> [WHAT NEEDS TO BE DONE]:
The answer should be the records below, word for word, with every image left out.

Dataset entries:

════

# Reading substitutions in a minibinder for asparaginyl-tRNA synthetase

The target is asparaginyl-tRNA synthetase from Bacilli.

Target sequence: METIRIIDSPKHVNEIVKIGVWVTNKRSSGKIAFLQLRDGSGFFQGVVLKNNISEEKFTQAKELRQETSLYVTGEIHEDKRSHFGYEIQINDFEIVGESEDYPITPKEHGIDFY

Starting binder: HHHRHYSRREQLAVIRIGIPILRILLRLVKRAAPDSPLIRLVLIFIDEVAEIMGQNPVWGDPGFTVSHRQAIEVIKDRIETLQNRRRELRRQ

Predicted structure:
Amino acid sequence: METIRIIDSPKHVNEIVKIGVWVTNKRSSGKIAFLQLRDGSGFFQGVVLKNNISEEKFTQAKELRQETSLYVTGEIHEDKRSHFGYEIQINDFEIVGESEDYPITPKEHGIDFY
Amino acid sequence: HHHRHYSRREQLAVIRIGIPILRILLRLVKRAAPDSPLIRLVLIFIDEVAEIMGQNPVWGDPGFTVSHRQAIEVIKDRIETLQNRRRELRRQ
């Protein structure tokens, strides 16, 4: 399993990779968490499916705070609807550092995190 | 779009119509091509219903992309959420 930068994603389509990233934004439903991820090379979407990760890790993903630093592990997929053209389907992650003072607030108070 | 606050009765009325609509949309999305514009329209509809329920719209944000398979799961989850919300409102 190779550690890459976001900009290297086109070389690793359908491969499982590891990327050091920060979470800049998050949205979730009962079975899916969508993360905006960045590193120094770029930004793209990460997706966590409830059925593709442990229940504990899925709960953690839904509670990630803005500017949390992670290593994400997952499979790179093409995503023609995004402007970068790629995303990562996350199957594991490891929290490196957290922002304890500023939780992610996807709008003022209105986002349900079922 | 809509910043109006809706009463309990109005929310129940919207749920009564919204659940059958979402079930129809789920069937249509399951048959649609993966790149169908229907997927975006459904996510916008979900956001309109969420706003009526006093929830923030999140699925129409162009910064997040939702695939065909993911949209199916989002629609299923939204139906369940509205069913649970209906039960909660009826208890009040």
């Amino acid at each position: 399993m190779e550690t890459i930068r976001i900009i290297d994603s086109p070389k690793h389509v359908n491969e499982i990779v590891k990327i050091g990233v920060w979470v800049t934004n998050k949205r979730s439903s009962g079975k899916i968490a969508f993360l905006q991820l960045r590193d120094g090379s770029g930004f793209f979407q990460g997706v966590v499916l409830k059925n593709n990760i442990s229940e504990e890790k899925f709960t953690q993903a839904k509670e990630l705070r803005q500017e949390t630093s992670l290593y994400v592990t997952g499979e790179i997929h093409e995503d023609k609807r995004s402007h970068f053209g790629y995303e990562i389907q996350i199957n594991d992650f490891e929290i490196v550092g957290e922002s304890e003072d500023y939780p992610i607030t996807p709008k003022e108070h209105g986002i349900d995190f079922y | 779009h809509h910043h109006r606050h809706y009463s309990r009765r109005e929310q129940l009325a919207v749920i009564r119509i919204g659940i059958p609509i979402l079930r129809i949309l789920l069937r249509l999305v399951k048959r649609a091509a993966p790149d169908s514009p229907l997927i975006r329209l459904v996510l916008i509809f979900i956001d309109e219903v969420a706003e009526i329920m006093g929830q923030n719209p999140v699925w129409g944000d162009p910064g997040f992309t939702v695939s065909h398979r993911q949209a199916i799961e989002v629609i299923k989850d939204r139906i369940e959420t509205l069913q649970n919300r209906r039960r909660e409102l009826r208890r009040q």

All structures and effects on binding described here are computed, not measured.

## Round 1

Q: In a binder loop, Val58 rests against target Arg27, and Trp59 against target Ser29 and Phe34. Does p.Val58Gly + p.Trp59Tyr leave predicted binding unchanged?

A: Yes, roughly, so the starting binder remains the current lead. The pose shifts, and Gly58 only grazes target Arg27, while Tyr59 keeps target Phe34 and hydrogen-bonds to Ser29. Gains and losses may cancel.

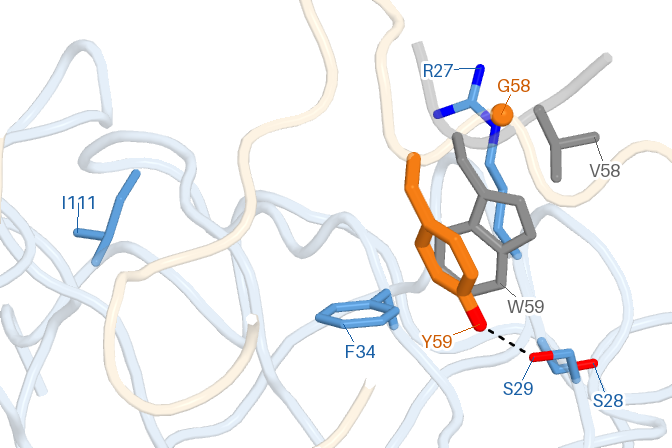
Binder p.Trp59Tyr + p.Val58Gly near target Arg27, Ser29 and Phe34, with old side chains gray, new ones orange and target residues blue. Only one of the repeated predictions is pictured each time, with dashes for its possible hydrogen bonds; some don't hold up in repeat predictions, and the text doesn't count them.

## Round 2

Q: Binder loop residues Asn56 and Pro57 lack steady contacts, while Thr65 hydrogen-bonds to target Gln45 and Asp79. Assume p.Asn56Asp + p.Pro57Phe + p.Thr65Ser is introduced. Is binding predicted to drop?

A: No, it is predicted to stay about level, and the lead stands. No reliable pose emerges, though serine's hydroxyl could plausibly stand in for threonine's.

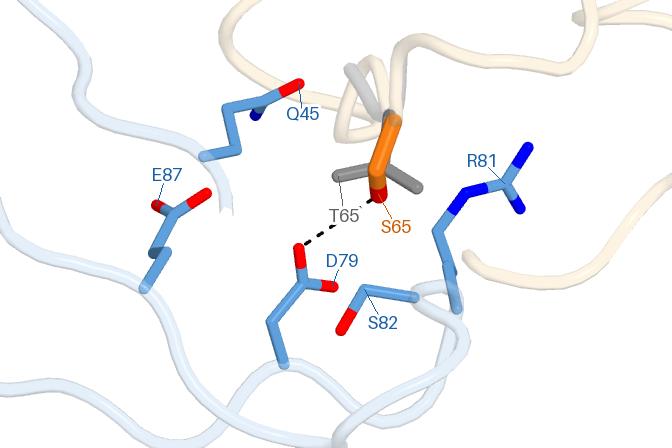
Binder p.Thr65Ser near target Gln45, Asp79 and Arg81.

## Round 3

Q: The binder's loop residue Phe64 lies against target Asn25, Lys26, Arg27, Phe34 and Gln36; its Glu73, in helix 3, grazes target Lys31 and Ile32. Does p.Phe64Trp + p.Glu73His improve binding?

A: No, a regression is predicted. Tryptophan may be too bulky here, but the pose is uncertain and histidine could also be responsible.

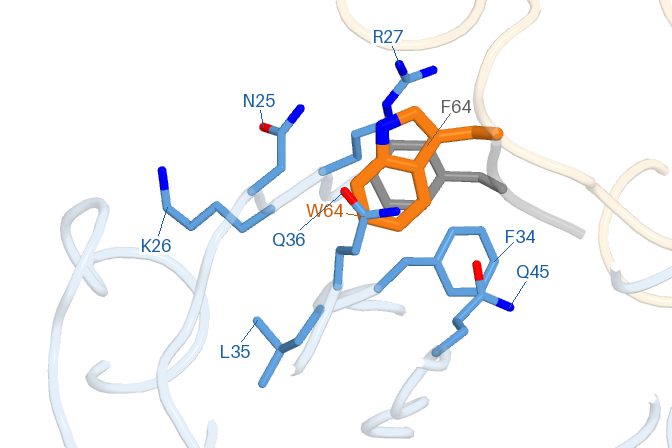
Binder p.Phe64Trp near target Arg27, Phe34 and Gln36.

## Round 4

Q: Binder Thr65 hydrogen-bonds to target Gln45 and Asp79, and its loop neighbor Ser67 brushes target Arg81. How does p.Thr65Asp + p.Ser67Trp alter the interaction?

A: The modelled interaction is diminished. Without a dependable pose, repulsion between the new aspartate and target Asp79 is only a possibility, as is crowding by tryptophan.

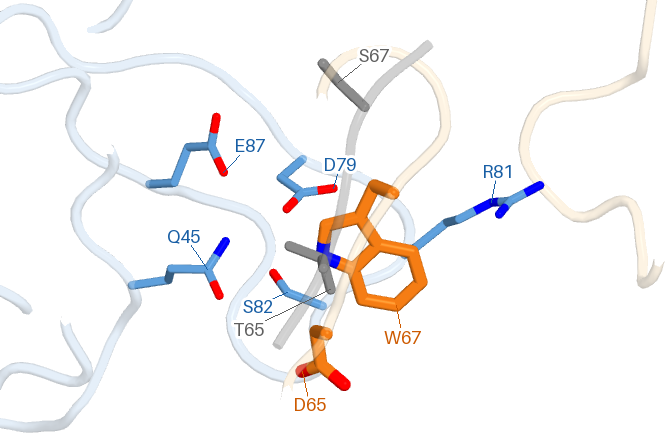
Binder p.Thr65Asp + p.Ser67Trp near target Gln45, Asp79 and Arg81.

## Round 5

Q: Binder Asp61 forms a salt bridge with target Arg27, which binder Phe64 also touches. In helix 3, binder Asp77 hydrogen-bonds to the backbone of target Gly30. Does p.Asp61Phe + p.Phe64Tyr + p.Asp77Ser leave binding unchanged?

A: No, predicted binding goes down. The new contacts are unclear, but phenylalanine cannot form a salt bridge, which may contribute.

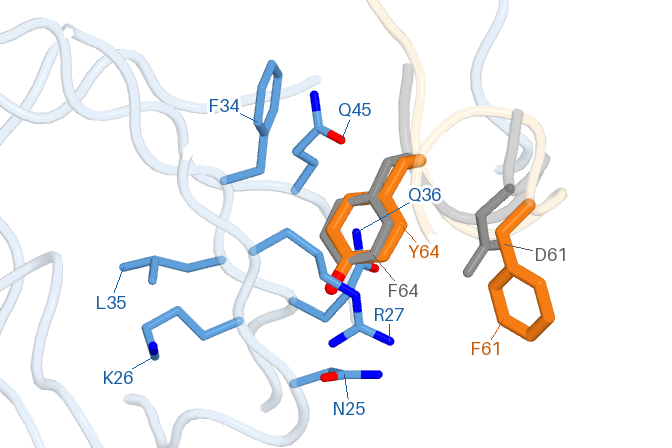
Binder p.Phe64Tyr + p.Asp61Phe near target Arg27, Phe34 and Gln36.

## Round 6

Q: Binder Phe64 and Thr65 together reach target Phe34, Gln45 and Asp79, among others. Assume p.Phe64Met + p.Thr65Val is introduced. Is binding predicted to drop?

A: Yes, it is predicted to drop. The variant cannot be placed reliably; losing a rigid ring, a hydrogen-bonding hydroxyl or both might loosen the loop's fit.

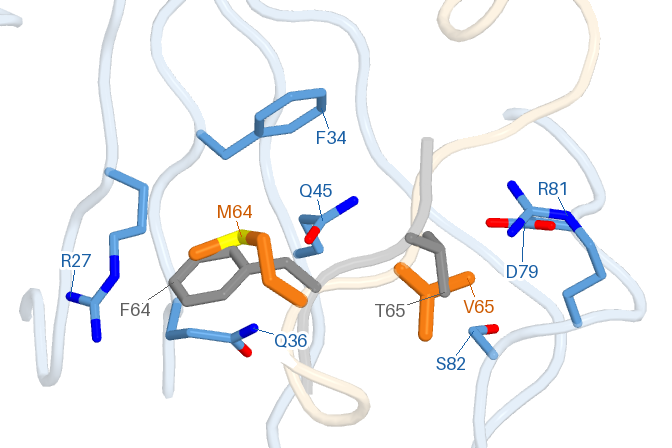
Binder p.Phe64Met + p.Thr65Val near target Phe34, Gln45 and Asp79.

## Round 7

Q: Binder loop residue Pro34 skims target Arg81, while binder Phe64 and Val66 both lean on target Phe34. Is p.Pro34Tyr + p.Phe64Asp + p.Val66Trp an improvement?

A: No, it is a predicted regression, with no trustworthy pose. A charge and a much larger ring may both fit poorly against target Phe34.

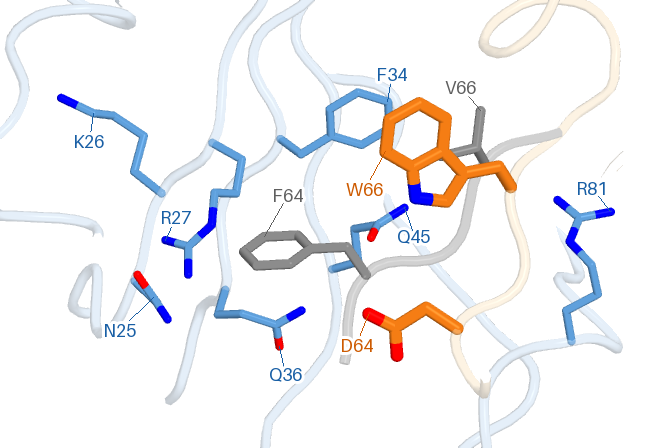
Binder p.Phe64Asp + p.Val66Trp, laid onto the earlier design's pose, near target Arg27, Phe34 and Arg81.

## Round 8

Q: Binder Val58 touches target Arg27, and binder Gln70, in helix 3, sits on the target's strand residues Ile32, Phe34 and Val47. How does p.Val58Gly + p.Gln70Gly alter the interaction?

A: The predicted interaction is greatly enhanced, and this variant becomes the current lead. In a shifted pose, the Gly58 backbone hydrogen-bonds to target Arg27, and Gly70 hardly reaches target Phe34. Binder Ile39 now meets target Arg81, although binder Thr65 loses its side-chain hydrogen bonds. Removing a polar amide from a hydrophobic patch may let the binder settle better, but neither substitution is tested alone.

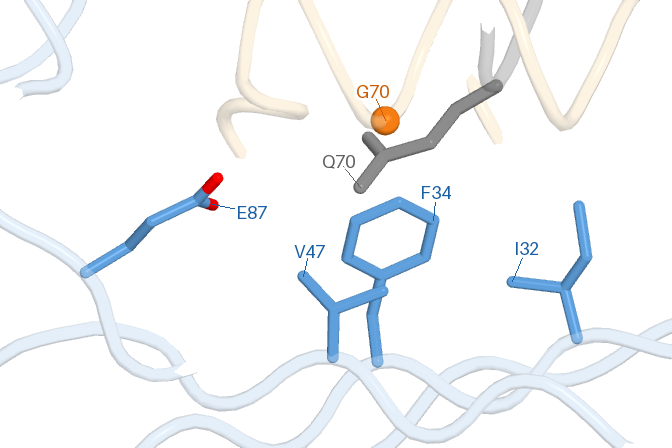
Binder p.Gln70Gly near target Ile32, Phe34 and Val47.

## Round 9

════

> [YOUR SOLUTION]:
# Reading substitutions in a minibinder for asparaginyl-tRNA synthetase

The target is asparaginyl-tRNA synthetase from Bacilli.

Target sequence: METIRIIDSPKHVNEIVKIGVWVTNKRSSGKIAFLQLRDGSGFFQGVVLKNNISEEKFTQAKELRQETSLYVTGEIHEDKRSHFGYEIQINDFEIVGESEDYPITPKEHGIDFY

Starting binder: HHHRHYSRREQLAVIRIGIPILRILLRLVKRAAPDSPLIRLVLIFIDEVAEIMGQNPVWGDPGFTVSHRQAIEVIKDRIETLQNRRRELRRQ

Predicted structure:
Amino acid sequence: METIRIIDSPKHVNEIVKIGVWVTNKRSSGKIAFLQLRDGSGFFQGVVLKNNISEEKFTQAKELRQETSLYVTGEIHEDKRSHFGYEIQINDFEIVGESEDYPITPKEHGIDFY
Amino acid sequence: HHHRHYSRREQLAVIRIGIPILRILLRLVKRAAPDSPLIRLVLIFIDEVAEIMGQNPVWGDPGFTVSHRQAIEVIKDRIETLQNRRRELRRQ
């Protein structure tokens, strides 16, 4: 399993990779968490499916705070609807550092995190 | 779009119509091509219903992309959420 930068994603389509990233934004439903991820090379979407990760890790993903630093592990997929053209389907992650003072607030108070 | 606050009765009325609509949309999305514009329209509809329920719209944000398979799961989850919300409102 190779550690890459976001900009290297086109070389690793359908491969499982590891990327050091920060979470800049998050949205979730009962079975899916969508993360905006960045590193120094770029930004793209990460997706966590409830059925593709442990229940504990899925709960953690839904509670990630803005500017949390992670290593994400997952499979790179093409995503023609995004402007970068790629995303990562996350199957594991490891929290490196957290922002304890500023939780992610996807709008003022209105986002349900079922 | 809509910043109006809706009463309990109005929310129940919207749920009564919204659940059958979402079930129809789920069937249509399951048959649609993966790149169908229907997927975006459904996510916008979900956001309109969420706003009526006093929830923030999140699925129409162009910064997040939702695939065909993911949209199916989002629609299923939204139906369940509205069913649970209906039960909660009826208890009040």
């Amino acid at each position: 399993m190779e550690t890459i930068r976001i900009i290297d994603s086109p070389k690793h389509v359908n491969e499982i990779v590891k990327i050091g990233v920060w979470v800049t934004n998050k949205r979730s439903s009962g079975k899916i968490a969508f993360l905006q991820l960045r590193d120094g090379s770029g930004f793209f979407q990460g997706v966590v499916l409830k059925n593709n990760i442990s229940e504990e890790k899925f709960t953690q993903a839904k509670e990630l705070r803005q500017e949390t630093s992670l290593y994400v592990t997952g499979e790179i997929h093409e995503d023609k609807r995004s402007h970068f053209g790629y995303e990562i389907q996350i199957n594991d992650f490891e929290i490196v550092g957290e922002s304890e003072d500023y939780p992610i607030t996807p709008k003022e108070h209105g986002i349900d995190f079922y | 779009h809509h910043h109006r606050h809706y009463s309990r009765r109005e929310q129940l009325a919207v749920i009564r119509i919204g659940i059958p609509i979402l079930r129809i949309l789920l069937r249509l999305v399951k048959r649609a091509a993966p790149d169908s514009p229907l997927i975006r329209l459904v996510l916008i509809f979900i956001d309109e219903v969420a706003e009526i329920m006093g929830q923030n719209p999140v699925w129409g944000d162009p910064g997040f992309t939702v695939s065909h398979r993911q949209a199916i799961e989002v629609i299923k989850d939204r139906i369940e959420t509205l069913q649970n919300r209906r039960r909660e409102l009826r208890r009040q």

All structures and effects on binding described here are computed, not measured.

## Round 1

Q: In a binder loop, Val58 rests against target Arg27, and Trp59 against target Ser29 and Phe34. Does p.Val58Gly + p.Trp59Tyr leave predicted binding unchanged?

A: Yes, roughly, so the starting binder remains the current lead. The pose shifts, and Gly58 only grazes target Arg27, while Tyr59 keeps target Phe34 and hydrogen-bonds to Ser29. Gains and losses may cancel.

Binder p.Trp59Tyr + p.Val58Gly near target Arg27, Ser29 and Phe34, with old side chains gray, new ones orange and target residues blue. Only one of the repeated predictions is pictured each time, with dashes for its possible hydrogen bonds; some don't hold up in repeat predictions, and the text doesn't count them.

## Round 2

Q: Binder loop residues Asn56 and Pro57 lack steady contacts, while Thr65 hydrogen-bonds to target Gln45 and Asp79. Assume p.Asn56Asp + p.Pro57Phe + p.Thr65Ser is introduced. Is binding predicted to drop?

A: No, it is predicted to stay about level, and the lead stands. No reliable pose emerges, though serine's hydroxyl could plausibly stand in for threonine's.

Binder p.Thr65Ser near target Gln45, Asp79 and Arg81.

## Round 3

Q: The binder's loop residue Phe64 lies against target Asn25, Lys26, Arg27, Phe34 and Gln36; its Glu73, in helix 3, grazes target Lys31 and Ile32. Does p.Phe64Trp + p.Glu73His improve binding?

A: No, a regression is predicted. Tryptophan may be too bulky here, but the pose is uncertain and histidine could also be responsible.

Binder p.Phe64Trp near target Arg27, Phe34 and Gln36.

## Round 4

Q: Binder Thr65 hydrogen-bonds to target Gln45 and Asp79, and its loop neighbor Ser67 brushes target Arg81. How does p.Thr65Asp + p.Ser67Trp alter the interaction?

A: The modelled interaction is diminished. Without a dependable pose, repulsion between the new aspartate and target Asp79 is only a possibility, as is crowding by tryptophan.

Binder p.Thr65Asp + p.Ser67Trp near target Gln45, Asp79 and Arg81.

## Round 5

Q: Binder Asp61 forms a salt bridge with target Arg27, which binder Phe64 also touches. In helix 3, binder Asp77 hydrogen-bonds to the backbone of target Gly30. Does p.Asp61Phe + p.Phe64Tyr + p.Asp77Ser leave binding unchanged?

A: No, predicted binding goes down. The new contacts are unclear, but phenylalanine cannot form a salt bridge, which may contribute.

Binder p.Phe64Tyr + p.Asp61Phe near target Arg27, Phe34 and Gln36.

## Round 6

Q: Binder Phe64 and Thr65 together reach target Phe34, Gln45 and Asp79, among others. Assume p.Phe64Met + p.Thr65Val is introduced. Is binding predicted to drop?

A: Yes, it is predicted to drop. The variant cannot be placed reliably; losing a rigid ring, a hydrogen-bonding hydroxyl or both might loosen the loop's fit.

Binder p.Phe64Met + p.Thr65Val near target Phe34, Gln45 and Asp79.

## Round 7

Q: Binder loop residue Pro34 skims target Arg81, while binder Phe64 and Val66 both lean on target Phe34. Is p.Pro34Tyr + p.Phe64Asp + p.Val66Trp an improvement?

A: No, it is a predicted regression, with no trustworthy pose. A charge and a much larger ring may both fit poorly against target Phe34.

Binder p.Phe64Asp + p.Val66Trp, laid onto the earlier design's pose, near target Arg27, Phe34 and Arg81.

## Round 8

Q: Binder Val58 touches target Arg27, and binder Gln70, in helix 3, sits on the target's strand residues Ile32, Phe34 and Val47. How does p.Val58Gly + p.Gln70Gly alter the interaction?

A: The predicted interaction is greatly enhanced, and this variant becomes the current lead. In a shifted pose, the Gly58 backbone hydrogen-bonds to target Arg27, and Gly70 hardly reaches target Phe34. Binder Ile39 now meets target Arg81, although binder Thr65 loses its side-chain hydrogen bonds. Removing a polar amide from a hydrophobic patch may let the binder settle better, but neither substitution is tested alone.

Binder p.Gln70Gly near target Ile32, Phe34 and Val47.

## Round 9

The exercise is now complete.